The Best Stephen King TV Series According To Rotten Tomatoes Was Canceled
by Valerie Ettenhofer · /FilmThere's no shortage of Stephen King shows on TV. The prolific horror author's works have been translated to the small screen no fewer than two dozen times across five-plus decades, beginning with Tobe Hooper's "Salem's Lot" miniseries in 1979 and spanning all the way to an upcoming "Sleeping Beauties" adaptation and Mike Flanagan's highly anticipated take on "The Dark Tower." Plenty of King shows have enjoyed celebrated runs and completed the stories their creators planned to tell, but there are a few that slipped through the cracks and were canceled too soon. Among them is "The Outsider," an utterly creepy King adaptation that got the short end of the stick when it debuted in 2020.
"The Outsider" earned rave reviews when it premiered on HBO in January of that year, but by the time its finale aired (March 8, 2020), the world had other things on its mind. The show never reached more than 2 million viewers per episode, and it was quietly canceled in November 2020. At the time, Deadline reported that production company MCR Television intended to shop the show's second season around, but a second chapter never came to fruition.

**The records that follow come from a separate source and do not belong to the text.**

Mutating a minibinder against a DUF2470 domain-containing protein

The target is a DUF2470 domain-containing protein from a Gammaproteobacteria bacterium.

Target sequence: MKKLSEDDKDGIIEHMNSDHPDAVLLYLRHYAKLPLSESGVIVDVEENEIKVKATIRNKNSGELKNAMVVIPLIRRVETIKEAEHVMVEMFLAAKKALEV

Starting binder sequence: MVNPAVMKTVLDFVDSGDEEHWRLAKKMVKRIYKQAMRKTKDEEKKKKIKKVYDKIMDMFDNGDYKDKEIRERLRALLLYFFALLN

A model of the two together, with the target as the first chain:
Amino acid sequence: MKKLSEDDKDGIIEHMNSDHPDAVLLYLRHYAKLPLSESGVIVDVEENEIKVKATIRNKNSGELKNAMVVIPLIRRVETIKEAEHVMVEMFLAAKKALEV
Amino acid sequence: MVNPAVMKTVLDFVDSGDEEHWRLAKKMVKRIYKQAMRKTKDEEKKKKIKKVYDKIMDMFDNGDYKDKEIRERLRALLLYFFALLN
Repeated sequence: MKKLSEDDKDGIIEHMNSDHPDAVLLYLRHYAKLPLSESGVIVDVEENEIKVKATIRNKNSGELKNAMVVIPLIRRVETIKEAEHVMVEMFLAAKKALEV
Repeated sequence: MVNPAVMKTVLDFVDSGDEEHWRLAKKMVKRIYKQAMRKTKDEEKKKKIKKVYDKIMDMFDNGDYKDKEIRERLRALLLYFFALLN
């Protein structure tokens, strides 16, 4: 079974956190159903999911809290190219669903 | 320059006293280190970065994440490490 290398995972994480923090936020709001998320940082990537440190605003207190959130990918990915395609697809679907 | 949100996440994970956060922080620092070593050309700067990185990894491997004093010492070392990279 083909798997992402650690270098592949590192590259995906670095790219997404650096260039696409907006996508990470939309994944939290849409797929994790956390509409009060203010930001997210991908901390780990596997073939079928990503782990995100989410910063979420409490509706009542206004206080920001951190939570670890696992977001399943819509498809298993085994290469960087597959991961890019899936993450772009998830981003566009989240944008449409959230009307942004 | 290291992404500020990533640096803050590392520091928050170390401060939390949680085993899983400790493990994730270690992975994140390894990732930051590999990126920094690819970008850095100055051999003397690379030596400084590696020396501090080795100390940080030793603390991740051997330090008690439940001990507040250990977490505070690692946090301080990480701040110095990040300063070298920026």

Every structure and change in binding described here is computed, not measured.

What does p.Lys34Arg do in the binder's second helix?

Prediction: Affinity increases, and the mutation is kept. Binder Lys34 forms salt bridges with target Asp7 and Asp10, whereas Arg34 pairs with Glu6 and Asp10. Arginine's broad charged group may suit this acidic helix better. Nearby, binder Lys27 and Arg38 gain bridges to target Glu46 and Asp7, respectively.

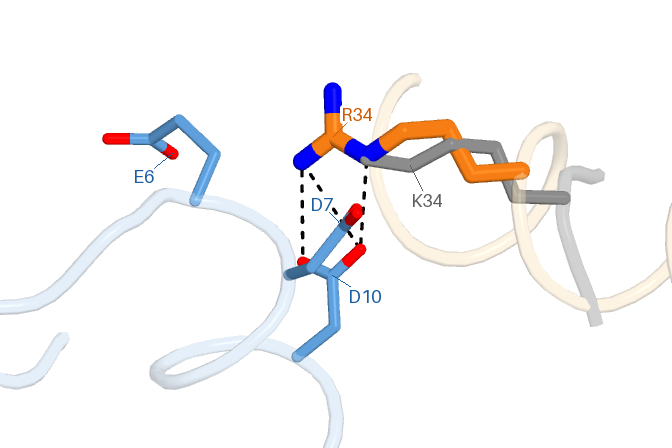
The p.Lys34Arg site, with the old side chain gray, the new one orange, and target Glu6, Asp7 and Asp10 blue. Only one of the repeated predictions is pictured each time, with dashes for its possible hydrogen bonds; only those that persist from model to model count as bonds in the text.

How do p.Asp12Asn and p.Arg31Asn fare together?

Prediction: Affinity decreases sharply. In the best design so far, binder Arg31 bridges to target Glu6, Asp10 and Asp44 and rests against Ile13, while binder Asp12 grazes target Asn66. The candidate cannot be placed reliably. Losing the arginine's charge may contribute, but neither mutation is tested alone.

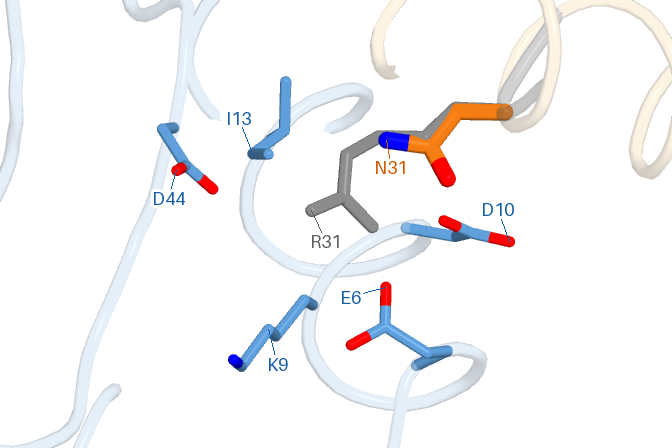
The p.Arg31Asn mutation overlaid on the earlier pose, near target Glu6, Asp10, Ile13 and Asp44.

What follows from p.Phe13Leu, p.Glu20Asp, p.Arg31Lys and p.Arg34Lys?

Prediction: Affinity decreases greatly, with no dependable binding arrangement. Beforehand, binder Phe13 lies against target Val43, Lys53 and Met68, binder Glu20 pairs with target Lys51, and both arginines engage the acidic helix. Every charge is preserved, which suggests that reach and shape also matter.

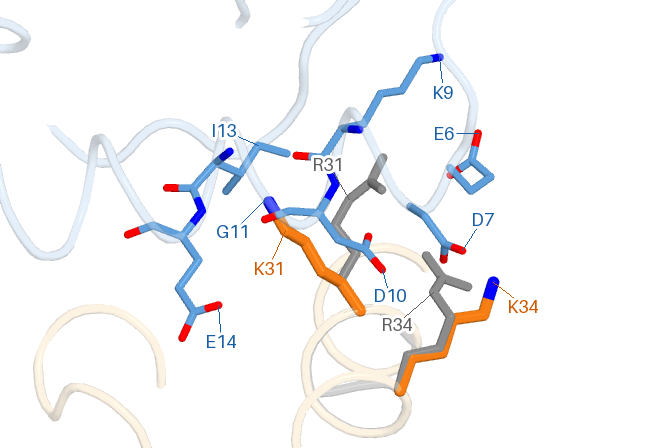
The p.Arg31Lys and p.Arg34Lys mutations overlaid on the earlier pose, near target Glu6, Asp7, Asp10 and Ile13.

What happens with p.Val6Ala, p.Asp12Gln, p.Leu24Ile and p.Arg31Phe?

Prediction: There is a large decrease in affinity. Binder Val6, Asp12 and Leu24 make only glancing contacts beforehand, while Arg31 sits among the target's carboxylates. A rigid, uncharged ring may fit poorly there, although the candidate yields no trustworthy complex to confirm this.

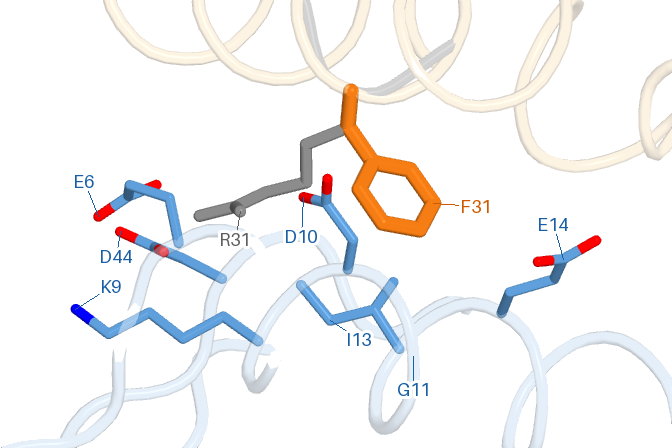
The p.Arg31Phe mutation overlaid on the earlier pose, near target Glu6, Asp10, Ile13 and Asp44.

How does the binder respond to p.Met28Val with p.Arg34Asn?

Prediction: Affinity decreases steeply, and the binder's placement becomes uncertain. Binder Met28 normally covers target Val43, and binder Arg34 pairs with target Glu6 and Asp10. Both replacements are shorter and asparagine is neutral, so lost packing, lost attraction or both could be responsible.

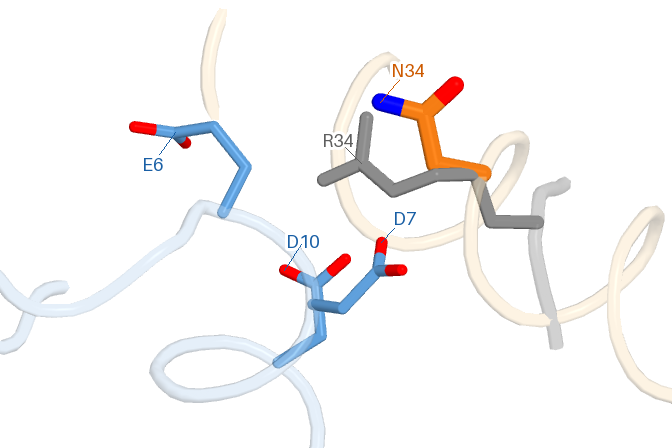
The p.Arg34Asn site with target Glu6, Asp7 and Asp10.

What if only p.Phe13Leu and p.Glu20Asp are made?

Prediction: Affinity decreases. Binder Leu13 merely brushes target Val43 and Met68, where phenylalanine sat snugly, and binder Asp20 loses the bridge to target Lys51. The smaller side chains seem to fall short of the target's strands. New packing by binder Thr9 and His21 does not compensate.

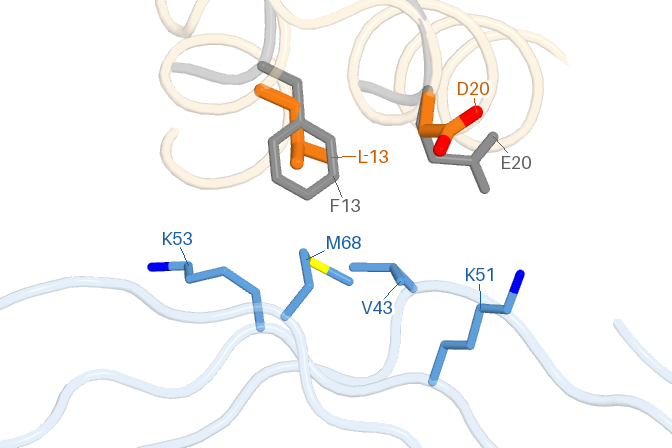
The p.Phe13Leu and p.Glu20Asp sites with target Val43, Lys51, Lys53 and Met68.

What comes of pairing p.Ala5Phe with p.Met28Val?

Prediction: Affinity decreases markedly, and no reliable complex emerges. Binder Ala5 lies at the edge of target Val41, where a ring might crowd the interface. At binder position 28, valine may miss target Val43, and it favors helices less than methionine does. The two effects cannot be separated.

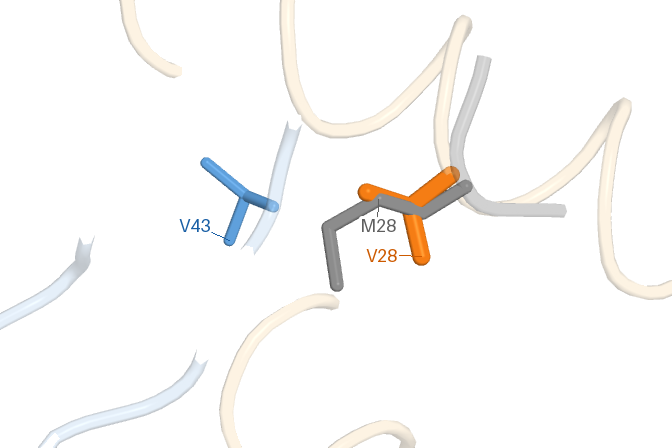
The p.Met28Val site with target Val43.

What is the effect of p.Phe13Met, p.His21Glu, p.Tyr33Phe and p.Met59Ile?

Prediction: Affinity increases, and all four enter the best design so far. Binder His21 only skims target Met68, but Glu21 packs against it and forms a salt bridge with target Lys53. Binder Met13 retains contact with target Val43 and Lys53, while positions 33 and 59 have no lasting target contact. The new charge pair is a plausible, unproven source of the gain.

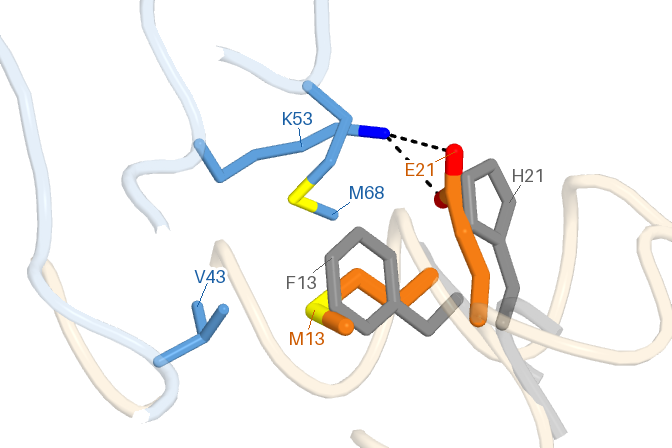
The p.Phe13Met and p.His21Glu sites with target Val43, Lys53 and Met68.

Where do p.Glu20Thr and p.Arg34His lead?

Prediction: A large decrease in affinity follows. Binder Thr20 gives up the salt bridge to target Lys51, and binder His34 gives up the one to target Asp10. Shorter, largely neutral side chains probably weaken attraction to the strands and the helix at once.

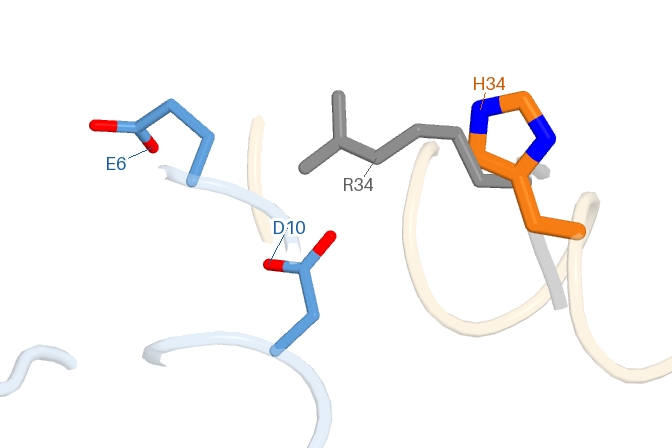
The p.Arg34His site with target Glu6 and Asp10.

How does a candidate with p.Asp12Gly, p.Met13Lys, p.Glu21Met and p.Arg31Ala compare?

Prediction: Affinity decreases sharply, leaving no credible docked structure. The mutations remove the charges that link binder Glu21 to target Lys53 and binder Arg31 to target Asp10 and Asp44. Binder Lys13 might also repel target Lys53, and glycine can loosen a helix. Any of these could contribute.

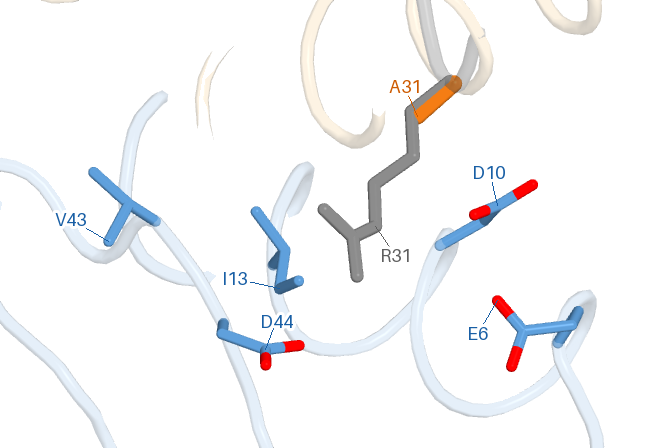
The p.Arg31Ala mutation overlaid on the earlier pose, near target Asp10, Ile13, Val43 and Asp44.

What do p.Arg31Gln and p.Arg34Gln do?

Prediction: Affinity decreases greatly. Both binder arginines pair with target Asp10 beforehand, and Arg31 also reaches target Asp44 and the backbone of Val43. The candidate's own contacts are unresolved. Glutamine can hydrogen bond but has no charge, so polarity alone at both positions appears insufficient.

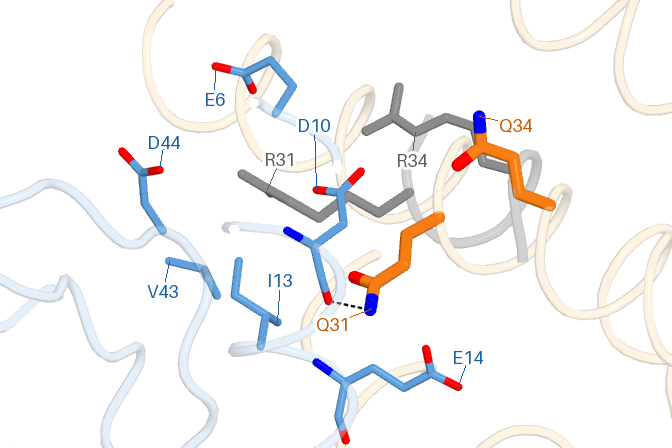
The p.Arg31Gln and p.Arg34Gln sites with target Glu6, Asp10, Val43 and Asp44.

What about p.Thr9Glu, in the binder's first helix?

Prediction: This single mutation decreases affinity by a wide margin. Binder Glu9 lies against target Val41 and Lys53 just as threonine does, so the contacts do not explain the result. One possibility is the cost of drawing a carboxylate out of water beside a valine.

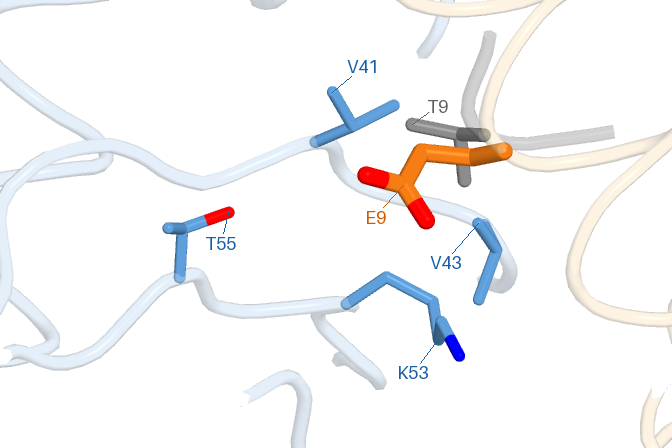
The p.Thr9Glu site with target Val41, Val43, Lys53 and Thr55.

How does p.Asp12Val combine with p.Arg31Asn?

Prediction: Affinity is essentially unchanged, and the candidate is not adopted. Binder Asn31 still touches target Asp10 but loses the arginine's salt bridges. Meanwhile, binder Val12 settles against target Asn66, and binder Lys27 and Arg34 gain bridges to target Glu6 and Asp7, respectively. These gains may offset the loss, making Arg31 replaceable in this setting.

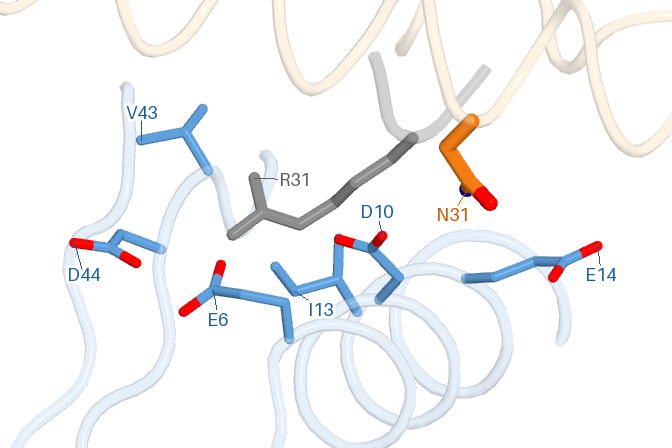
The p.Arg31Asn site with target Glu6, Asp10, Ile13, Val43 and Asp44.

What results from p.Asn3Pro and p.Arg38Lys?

Despite the star power of leads Ben Mendelsohn and Cynthia Erivo, "The Outsider" ended up dead as a doornail.
Is The Outsider worth a watch?
The cancellation of "The Outsider" was an undeniable bummer, especially because the show held so much promise from early on. Based on the 2018 King novel of the same name, the story kicked off with the disturbing murder of a boy who seemed to have been killed by his Little League coach. Mendelsohn's detective Ralph Anderson, dealing with lingering grief from the loss of his own son, is thrown for a loop when it turns out that the coach couldn't have killed the kid. Soon, the mystery turns supernatural, and Erivo appears as much-loved King character Holly Gibney.
"The Outsider" started off as a masterclass in uncanny, unnerving storytelling, and its dread-inducing monster was among the scariest King had crafted since the evil "IT" clown Pennywise. The show holds a strong 91% positive rating from critics on Rotten Tomatoes, apparently making it the highest-rated of any King TV adaptation. I was among the critics heaping praise on "The Outsider" from the start, calling it a contender for the title of "Stephen King's Modern TV Opus" in a review for Film School Rejects. This assessment — and pretty much every review from the time — was based on the limited number of episodes critics screened, and while I think "The Outsider" had a quality drop towards the end of its run, the early episodes remain terrifying and expertly crafted.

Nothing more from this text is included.